Each image should be skipped while the records are restated word for word.

Extracted data entries
────────────────────────────────────────

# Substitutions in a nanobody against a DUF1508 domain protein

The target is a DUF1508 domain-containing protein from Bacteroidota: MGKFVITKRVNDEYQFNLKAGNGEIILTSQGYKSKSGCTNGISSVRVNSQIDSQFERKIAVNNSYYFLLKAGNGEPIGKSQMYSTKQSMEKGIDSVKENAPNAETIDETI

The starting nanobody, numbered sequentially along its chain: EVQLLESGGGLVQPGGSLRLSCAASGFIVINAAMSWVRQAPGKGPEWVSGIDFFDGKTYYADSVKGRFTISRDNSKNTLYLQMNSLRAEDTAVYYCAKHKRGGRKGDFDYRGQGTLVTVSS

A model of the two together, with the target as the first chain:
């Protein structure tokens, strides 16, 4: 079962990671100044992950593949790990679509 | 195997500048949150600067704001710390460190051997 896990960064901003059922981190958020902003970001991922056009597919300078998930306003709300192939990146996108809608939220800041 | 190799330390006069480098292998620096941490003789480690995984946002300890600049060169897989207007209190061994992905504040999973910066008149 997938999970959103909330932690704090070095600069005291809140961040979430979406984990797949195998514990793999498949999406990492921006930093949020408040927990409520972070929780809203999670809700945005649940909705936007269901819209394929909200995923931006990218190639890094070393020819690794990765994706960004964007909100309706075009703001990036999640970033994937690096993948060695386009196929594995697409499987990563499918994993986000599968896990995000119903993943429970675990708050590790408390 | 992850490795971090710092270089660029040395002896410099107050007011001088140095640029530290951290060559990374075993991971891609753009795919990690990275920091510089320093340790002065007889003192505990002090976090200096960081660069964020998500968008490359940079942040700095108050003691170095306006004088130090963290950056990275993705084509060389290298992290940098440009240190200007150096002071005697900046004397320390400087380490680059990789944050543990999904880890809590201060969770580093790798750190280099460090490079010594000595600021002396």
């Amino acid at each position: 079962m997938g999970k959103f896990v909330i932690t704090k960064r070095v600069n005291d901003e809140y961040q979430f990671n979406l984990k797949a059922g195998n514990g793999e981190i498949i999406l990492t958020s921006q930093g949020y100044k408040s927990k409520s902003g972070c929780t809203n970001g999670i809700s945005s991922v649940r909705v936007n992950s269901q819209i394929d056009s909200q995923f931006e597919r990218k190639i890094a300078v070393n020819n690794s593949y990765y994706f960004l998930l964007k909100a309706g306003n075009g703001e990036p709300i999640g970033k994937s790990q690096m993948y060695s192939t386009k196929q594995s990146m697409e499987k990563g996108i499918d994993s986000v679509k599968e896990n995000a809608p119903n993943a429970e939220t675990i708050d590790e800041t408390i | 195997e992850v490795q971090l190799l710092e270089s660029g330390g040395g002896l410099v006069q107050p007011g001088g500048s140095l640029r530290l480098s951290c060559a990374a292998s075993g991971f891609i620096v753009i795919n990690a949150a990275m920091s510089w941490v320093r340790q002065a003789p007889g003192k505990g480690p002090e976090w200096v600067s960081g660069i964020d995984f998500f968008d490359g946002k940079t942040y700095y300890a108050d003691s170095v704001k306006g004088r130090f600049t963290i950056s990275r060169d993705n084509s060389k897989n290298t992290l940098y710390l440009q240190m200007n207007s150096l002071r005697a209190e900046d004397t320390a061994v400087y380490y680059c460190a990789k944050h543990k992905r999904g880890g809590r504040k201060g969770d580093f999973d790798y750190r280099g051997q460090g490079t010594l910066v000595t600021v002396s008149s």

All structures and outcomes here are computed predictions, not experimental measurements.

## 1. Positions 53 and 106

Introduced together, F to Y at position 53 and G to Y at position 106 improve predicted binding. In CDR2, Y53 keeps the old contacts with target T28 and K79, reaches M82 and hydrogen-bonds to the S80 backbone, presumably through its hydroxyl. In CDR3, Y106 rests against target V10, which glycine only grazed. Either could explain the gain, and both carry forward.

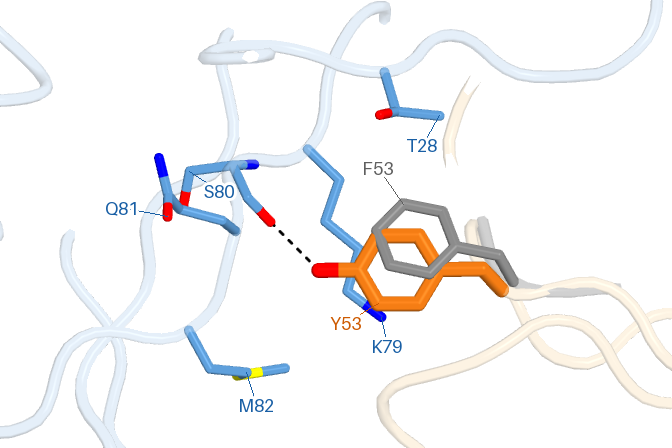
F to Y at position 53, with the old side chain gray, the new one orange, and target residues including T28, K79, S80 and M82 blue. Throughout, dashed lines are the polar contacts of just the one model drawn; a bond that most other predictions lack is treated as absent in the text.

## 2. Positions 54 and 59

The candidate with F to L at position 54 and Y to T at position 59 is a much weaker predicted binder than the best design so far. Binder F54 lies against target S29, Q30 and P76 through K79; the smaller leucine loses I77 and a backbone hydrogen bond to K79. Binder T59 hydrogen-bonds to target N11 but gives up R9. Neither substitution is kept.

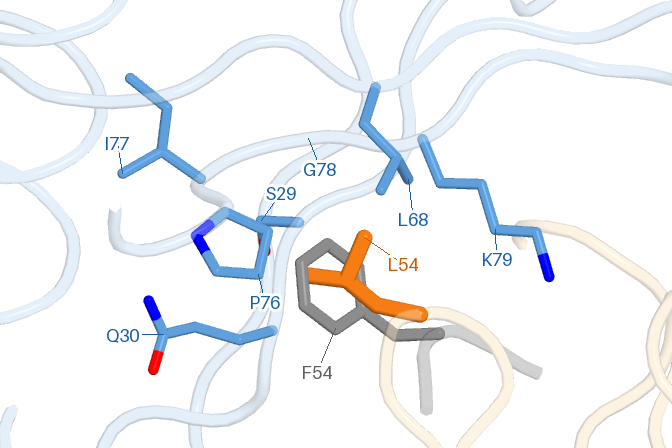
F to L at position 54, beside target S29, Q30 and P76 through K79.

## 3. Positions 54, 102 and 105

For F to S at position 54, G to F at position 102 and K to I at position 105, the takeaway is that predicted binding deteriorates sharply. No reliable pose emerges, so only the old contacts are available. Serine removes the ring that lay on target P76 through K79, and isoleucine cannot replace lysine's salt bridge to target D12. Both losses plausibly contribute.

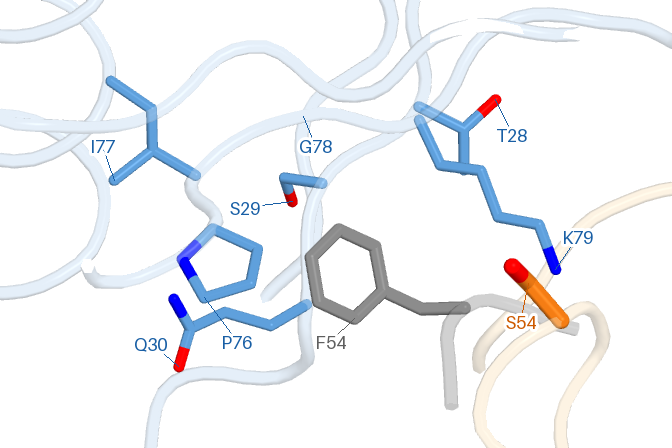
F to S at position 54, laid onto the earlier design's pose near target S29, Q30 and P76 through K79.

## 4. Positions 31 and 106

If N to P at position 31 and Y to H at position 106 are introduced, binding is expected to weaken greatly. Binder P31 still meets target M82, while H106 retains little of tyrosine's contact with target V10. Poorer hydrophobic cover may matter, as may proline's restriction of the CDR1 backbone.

────────────────────────────────────────

--- Answer space ---
# Substitutions in a nanobody against a DUF1508 domain protein

The target is a DUF1508 domain-containing protein from Bacteroidota: MGKFVITKRVNDEYQFNLKAGNGEIILTSQGYKSKSGCTNGISSVRVNSQIDSQFERKIAVNNSYYFLLKAGNGEPIGKSQMYSTKQSMEKGIDSVKENAPNAETIDETI

The starting nanobody, numbered sequentially along its chain: EVQLLESGGGLVQPGGSLRLSCAASGFIVINAAMSWVRQAPGKGPEWVSGIDFFDGKTYYADSVKGRFTISRDNSKNTLYLQMNSLRAEDTAVYYCAKHKRGGRKGDFDYRGQGTLVTVSS

A model of the two together, with the target as the first chain:
């Protein structure tokens, strides 16, 4: 079962990671100044992950593949790990679509 | 195997500048949150600067704001710390460190051997 896990960064901003059922981190958020902003970001991922056009597919300078998930306003709300192939990146996108809608939220800041 | 190799330390006069480098292998620096941490003789480690995984946002300890600049060169897989207007209190061994992905504040999973910066008149 997938999970959103909330932690704090070095600069005291809140961040979430979406984990797949195998514990793999498949999406990492921006930093949020408040927990409520972070929780809203999670809700945005649940909705936007269901819209394929909200995923931006990218190639890094070393020819690794990765994706960004964007909100309706075009703001990036999640970033994937690096993948060695386009196929594995697409499987990563499918994993986000599968896990995000119903993943429970675990708050590790408390 | 992850490795971090710092270089660029040395002896410099107050007011001088140095640029530290951290060559990374075993991971891609753009795919990690990275920091510089320093340790002065007889003192505990002090976090200096960081660069964020998500968008490359940079942040700095108050003691170095306006004088130090963290950056990275993705084509060389290298992290940098440009240190200007150096002071005697900046004397320390400087380490680059990789944050543990999904880890809590201060969770580093790798750190280099460090490079010594000595600021002396």
């Amino acid at each position: 079962m997938g999970k959103f896990v909330i932690t704090k960064r070095v600069n005291d901003e809140y961040q979430f990671n979406l984990k797949a059922g195998n514990g793999e981190i498949i999406l990492t958020s921006q930093g949020y100044k408040s927990k409520s902003g972070c929780t809203n970001g999670i809700s945005s991922v649940r909705v936007n992950s269901q819209i394929d056009s909200q995923f931006e597919r990218k190639i890094a300078v070393n020819n690794s593949y990765y994706f960004l998930l964007k909100a309706g306003n075009g703001e990036p709300i999640g970033k994937s790990q690096m993948y060695s192939t386009k196929q594995s990146m697409e499987k990563g996108i499918d994993s986000v679509k599968e896990n995000a809608p119903n993943a429970e939220t675990i708050d590790e800041t408390i | 195997e992850v490795q971090l190799l710092e270089s660029g330390g040395g002896l410099v006069q107050p007011g001088g500048s140095l640029r530290l480098s951290c060559a990374a292998s075993g991971f891609i620096v753009i795919n990690a949150a990275m920091s510089w941490v320093r340790q002065a003789p007889g003192k505990g480690p002090e976090w200096v600067s960081g660069i964020d995984f998500f968008d490359g946002k940079t942040y700095y300890a108050d003691s170095v704001k306006g004088r130090f600049t963290i950056s990275r060169d993705n084509s060389k897989n290298t992290l940098y710390l440009q240190m200007n207007s150096l002071r005697a209190e900046d004397t320390a061994v400087y380490y680059c460190a990789k944050h543990k992905r999904g880890g809590r504040k201060g969770d580093f999973d790798y750190r280099g051997q460090g490079t010594l910066v000595t600021v002396s008149s």

All structures and outcomes here are computed predictions, not experimental measurements.

## 1. Positions 53 and 106

Introduced together, F to Y at position 53 and G to Y at position 106 improve predicted binding. In CDR2, Y53 keeps the old contacts with target T28 and K79, reaches M82 and hydrogen-bonds to the S80 backbone, presumably through its hydroxyl. In CDR3, Y106 rests against target V10, which glycine only grazed. Either could explain the gain, and both carry forward.

F to Y at position 53, with the old side chain gray, the new one orange, and target residues including T28, K79, S80 and M82 blue. Throughout, dashed lines are the polar contacts of just the one model drawn; a bond that most other predictions lack is treated as absent in the text.

## 2. Positions 54 and 59

The candidate with F to L at position 54 and Y to T at position 59 is a much weaker predicted binder than the best design so far. Binder F54 lies against target S29, Q30 and P76 through K79; the smaller leucine loses I77 and a backbone hydrogen bond to K79. Binder T59 hydrogen-bonds to target N11 but gives up R9. Neither substitution is kept.

F to L at position 54, beside target S29, Q30 and P76 through K79.

## 3. Positions 54, 102 and 105

For F to S at position 54, G to F at position 102 and K to I at position 105, the takeaway is that predicted binding deteriorates sharply. No reliable pose emerges, so only the old contacts are available. Serine removes the ring that lay on target P76 through K79, and isoleucine cannot replace lysine's salt bridge to target D12. Both losses plausibly contribute.

F to S at position 54, laid onto the earlier design's pose near target S29, Q30 and P76 through K79.

## 4. Positions 31 and 106

If N to P at position 31 and Y to H at position 106 are introduced, binding is expected to weaken greatly. Binder P31 still meets target M82, while H106 retains little of tyrosine's contact with target V10. Poorer hydrophobic cover may matter, as may proline's restriction of the CDR1 backbone.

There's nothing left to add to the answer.